THE PROBLEM:
Across the listing below, count the lines containing "backbone". Answer with that number only.

DATA TO PROCESS:
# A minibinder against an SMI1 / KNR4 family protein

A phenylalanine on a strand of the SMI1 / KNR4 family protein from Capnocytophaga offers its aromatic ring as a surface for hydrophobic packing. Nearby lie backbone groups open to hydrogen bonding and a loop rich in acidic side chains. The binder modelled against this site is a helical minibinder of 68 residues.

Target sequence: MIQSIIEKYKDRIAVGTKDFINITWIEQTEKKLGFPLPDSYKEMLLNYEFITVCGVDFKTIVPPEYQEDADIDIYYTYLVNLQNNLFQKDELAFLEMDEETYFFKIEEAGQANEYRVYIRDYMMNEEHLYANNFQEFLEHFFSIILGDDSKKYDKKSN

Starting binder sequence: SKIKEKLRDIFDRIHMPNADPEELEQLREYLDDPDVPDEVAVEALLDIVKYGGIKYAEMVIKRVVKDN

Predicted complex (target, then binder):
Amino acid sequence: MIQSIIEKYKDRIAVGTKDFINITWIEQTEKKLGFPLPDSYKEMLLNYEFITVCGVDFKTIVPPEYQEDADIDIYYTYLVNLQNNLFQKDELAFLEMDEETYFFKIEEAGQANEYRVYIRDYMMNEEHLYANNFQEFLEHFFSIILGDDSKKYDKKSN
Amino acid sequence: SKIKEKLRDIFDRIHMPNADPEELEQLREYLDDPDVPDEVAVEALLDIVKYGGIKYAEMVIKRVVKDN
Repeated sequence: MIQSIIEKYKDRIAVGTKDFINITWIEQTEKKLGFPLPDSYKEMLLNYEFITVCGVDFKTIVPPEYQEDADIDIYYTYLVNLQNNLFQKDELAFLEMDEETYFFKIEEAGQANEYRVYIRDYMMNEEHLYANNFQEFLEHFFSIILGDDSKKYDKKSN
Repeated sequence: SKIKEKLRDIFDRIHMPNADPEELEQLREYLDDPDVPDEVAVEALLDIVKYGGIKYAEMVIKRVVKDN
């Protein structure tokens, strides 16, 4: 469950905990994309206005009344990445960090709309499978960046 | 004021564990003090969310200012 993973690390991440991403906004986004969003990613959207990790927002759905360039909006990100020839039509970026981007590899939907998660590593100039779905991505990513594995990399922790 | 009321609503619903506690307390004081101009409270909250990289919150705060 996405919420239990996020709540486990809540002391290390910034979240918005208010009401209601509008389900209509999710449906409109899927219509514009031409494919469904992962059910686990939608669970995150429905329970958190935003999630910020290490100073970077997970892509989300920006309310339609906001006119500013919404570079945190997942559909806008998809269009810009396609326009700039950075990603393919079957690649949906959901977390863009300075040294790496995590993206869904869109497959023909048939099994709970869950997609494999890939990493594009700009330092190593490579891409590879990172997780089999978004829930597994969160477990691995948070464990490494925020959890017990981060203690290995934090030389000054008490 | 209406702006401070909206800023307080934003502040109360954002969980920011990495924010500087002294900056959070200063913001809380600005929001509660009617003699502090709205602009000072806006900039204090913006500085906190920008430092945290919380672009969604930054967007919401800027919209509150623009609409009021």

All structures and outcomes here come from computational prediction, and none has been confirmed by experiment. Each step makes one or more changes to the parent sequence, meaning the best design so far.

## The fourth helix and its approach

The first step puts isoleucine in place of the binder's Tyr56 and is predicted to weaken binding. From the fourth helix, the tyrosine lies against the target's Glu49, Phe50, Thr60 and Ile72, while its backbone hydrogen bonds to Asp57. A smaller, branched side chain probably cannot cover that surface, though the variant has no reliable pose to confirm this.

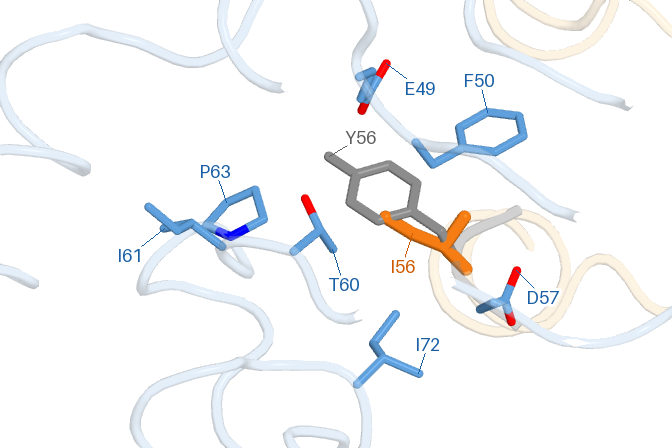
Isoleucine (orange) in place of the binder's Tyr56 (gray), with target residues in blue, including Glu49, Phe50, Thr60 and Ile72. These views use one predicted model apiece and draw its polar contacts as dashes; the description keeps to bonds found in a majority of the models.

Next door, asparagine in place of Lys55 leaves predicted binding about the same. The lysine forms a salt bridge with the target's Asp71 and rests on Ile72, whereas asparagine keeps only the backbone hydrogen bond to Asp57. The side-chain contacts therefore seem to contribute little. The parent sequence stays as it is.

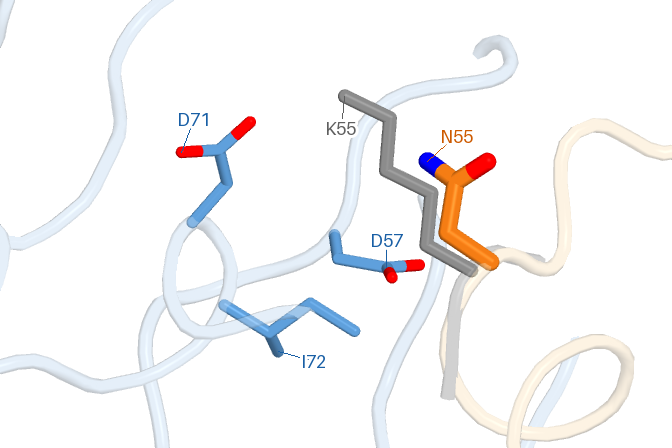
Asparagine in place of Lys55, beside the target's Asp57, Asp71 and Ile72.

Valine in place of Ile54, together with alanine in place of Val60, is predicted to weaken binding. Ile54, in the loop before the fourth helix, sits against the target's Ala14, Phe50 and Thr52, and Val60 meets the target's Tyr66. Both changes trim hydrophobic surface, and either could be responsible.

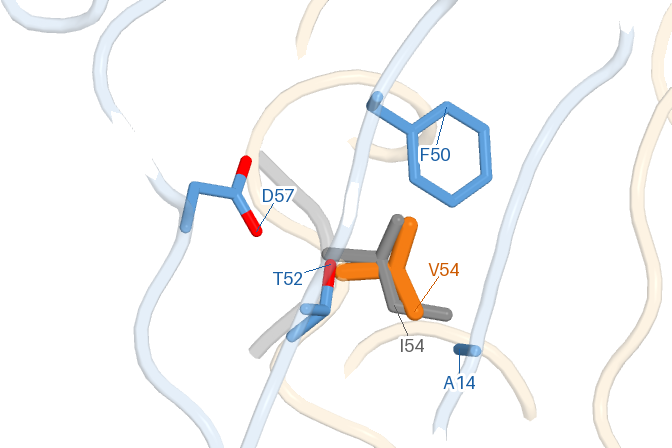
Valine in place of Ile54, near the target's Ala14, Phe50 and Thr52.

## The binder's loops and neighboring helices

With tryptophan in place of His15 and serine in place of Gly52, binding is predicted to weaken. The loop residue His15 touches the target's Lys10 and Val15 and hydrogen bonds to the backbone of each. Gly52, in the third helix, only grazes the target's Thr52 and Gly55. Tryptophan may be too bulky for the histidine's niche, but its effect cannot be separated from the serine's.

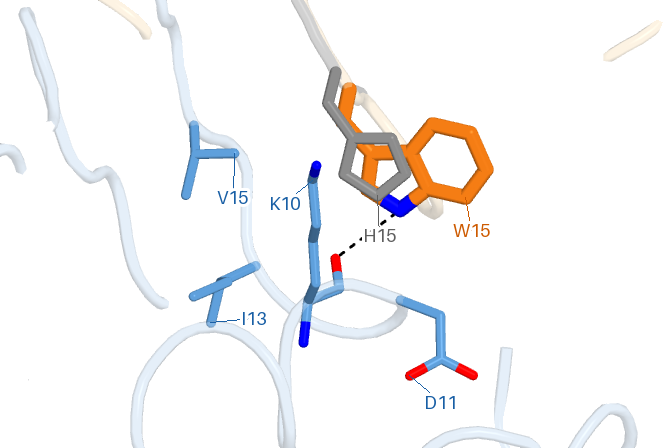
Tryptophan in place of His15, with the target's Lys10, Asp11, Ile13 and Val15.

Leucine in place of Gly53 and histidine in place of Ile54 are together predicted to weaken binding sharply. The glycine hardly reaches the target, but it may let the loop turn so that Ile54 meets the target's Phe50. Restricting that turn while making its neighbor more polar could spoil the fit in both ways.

WRITTEN REPLY:
4